The Honest Assessment: A Major Figure Whose Story Is Incomplete

What is the right way to understand Jürgen Schmidhuber’s place in the history of AI?

He is not one of the Godfathers — his contributions are real and important but did not have the same breadth of influence or the same transformative effect on the field as those of Hinton, LeCun, and Bengio. He did not build the institutions, train the students, or develop the comprehensive theoretical and empirical programme that the Godfathers built.
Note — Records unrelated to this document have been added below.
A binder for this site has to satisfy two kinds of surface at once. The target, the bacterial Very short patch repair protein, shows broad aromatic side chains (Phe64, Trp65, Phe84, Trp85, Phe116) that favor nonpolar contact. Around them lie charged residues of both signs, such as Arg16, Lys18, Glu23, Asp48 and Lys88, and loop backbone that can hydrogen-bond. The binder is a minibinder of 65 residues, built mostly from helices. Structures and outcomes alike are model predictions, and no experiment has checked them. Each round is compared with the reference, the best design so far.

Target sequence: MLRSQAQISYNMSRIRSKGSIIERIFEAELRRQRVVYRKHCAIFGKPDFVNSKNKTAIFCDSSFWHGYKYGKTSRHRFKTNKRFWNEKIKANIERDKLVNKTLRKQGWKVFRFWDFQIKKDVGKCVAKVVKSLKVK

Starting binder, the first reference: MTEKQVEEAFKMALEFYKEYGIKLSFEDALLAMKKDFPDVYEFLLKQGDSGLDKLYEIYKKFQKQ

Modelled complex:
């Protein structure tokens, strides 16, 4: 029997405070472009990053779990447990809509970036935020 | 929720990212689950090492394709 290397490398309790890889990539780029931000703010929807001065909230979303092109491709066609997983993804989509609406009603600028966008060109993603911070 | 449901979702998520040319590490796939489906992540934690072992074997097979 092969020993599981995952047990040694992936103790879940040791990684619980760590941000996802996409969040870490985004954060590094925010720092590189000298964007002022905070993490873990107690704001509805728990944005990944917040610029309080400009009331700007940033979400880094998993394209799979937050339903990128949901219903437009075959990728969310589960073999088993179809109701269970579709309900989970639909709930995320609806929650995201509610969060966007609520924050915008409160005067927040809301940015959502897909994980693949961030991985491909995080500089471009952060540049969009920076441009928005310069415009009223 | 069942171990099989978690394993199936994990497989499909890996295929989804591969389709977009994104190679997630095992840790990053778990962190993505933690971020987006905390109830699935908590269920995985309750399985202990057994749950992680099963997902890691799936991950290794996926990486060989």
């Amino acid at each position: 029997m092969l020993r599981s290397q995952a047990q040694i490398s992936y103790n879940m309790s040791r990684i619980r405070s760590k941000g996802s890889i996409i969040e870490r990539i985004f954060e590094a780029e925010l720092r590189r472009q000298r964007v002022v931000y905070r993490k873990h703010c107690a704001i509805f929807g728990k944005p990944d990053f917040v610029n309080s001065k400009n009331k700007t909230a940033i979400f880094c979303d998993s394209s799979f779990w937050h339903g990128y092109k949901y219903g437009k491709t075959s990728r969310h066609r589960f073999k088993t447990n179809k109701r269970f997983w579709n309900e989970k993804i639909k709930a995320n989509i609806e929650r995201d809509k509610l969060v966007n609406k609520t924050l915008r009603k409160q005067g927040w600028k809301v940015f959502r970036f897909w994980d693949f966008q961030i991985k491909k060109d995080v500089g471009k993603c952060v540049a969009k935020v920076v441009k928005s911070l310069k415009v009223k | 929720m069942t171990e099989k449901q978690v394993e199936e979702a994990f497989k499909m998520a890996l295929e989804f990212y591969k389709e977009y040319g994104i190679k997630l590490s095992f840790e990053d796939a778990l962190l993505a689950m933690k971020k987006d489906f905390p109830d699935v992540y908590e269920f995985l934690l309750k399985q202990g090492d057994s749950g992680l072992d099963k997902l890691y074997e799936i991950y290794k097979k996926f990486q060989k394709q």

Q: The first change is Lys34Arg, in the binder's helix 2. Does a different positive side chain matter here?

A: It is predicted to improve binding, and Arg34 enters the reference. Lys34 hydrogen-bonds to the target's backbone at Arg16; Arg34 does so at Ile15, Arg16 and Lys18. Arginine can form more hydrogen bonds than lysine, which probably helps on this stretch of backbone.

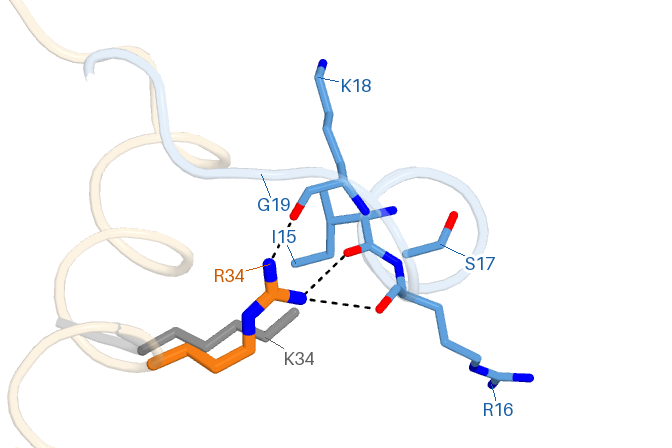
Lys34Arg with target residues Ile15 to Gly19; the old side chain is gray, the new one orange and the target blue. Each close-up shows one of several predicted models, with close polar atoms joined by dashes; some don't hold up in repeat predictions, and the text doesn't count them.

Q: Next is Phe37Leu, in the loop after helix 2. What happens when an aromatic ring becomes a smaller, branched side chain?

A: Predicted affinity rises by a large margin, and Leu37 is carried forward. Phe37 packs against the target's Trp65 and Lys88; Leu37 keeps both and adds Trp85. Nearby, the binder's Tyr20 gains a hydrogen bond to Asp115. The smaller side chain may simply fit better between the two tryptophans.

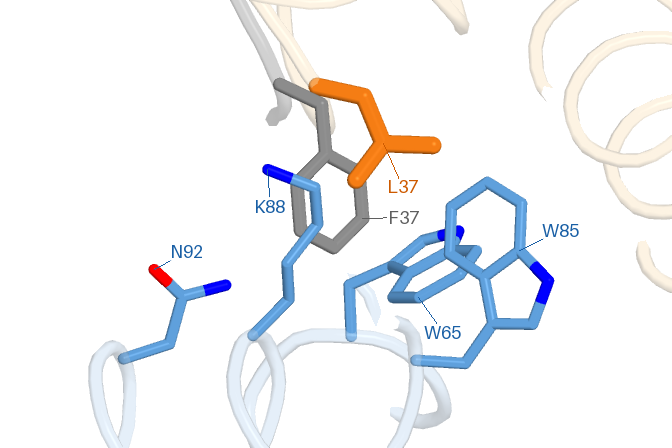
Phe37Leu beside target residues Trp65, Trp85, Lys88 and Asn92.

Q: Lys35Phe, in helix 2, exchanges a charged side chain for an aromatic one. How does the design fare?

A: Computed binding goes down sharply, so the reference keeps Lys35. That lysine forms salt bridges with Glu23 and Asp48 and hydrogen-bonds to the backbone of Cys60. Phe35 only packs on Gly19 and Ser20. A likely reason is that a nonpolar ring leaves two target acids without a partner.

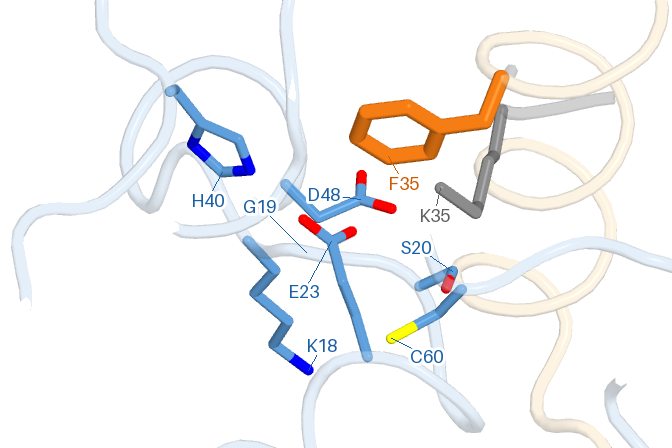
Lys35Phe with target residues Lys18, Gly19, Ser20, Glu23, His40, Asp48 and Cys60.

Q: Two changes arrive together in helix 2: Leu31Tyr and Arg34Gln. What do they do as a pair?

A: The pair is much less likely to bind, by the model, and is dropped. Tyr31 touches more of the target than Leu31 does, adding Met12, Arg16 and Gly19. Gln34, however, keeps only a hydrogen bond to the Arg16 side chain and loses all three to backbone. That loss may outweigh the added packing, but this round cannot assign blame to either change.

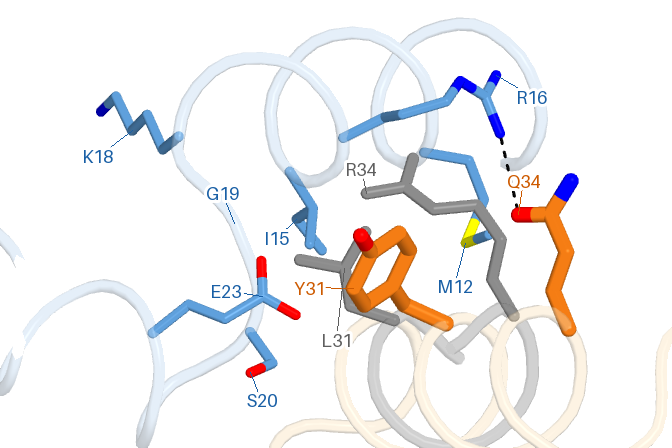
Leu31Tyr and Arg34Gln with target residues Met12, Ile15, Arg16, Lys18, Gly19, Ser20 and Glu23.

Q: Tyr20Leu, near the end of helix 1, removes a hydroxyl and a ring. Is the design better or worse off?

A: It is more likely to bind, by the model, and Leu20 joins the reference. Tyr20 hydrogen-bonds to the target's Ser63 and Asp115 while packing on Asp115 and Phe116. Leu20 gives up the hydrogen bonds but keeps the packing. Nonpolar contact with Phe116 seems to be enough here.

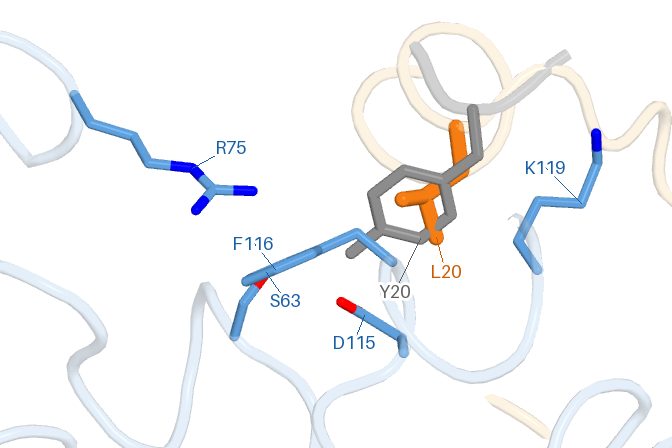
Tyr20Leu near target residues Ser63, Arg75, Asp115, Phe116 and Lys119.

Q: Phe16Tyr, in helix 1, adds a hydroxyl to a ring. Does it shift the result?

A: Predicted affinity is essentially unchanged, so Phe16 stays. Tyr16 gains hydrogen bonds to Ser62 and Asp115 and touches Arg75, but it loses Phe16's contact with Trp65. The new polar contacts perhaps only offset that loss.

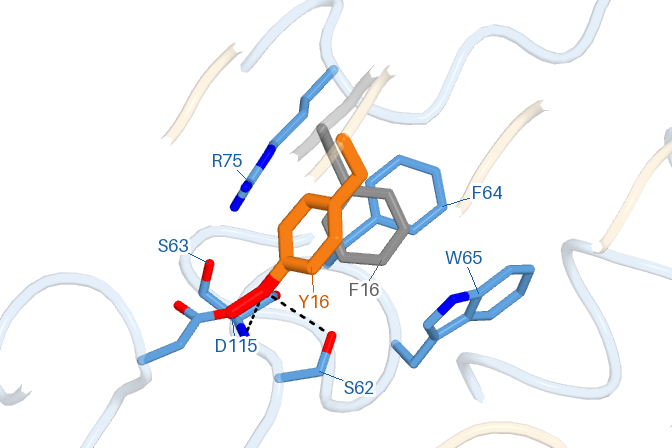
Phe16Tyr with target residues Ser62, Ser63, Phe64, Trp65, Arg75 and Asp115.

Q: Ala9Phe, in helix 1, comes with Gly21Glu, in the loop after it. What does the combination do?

He is also not a footnote. LSTM is foundational to modern AI in ways that deserve recognition. The vanishing gradient analysis preceded and informed important subsequent work. The theoretical frameworks he developed for curiosity, compression, and meta-learning have proved productive. These are genuine contributions that the official narrative of deep learning has not fully acknowledged.

He is, in the most honest assessment, a major figure whose story has been incompletely told — both by the field’s mainstream, which has under-credited his contributions, and by himself, whose communication style has made honest assessment harder.

The story of Jürgen Schmidhuber is also, in a broader sense, a story about how scientific credit is distributed — about the mechanisms by which the field decides who gets credit for what, and about the ways those mechanisms are imperfect. Priority in science is not a simple matter of who published first; it is also about who published in the right places, who trained the students who went on to do influential work, who had the institutional connections that allowed ideas to spread, and who had the communication skills to make the case for their contributions effectively.

Schmidhuber had the ideas. He published them. He did not have the institutional connections, and he does not have the communication skills. The result is a case study in the imperfection of science’s credit-distribution mechanisms.

The Unfinished Argument

The priority dispute that Schmidhuber has been engaged in for years is, in an important sense, unfinished. The historical record has not been corrected to his satisfaction — and probably never will be, given the way that scientific credit, once allocated, is difficult to reallocate.

But the argument is worth having, because the historical record matters for more than personal recognition. It matters for understanding how AI developed — for understanding which ideas proved important and why, which research traditions contributed to the breakthrough, and what kinds of contributions were and were not recognised by the field’s credit mechanisms.

A more complete historical account of deep learning would give Schmidhuber and Hochreiter appropriate credit for LSTM — for the gating mechanism that solved the vanishing gradient problem in recurrent networks and enabled two decades of sequence modelling advances. It would acknowledge Hochreiter’s 1991 analysis as the first rigorous treatment of the vanishing gradient problem. It would recognise the genuine connections between Schmidhuber’s early work on attention-like mechanisms and the subsequent development of the attention mechanism that underpins the Transformer. And it would note the priority of Schmidhuber’s meta-learning work relative to the meta-learning research programme that became mainstream in the 2010s.

These acknowledgments would not diminish the Godfathers’ contributions. They would simply give a more accurate picture of how deep learning developed — as the product of a broader community than the three-Godfather narrative suggests, with significant contributions from researchers whose institutional positions and communication styles were less visible to the field’s credit-distribution mechanisms.

The angry genius was right about more than he was given credit for. The anger was understandable. It was also counterproductive. Both of these things are true.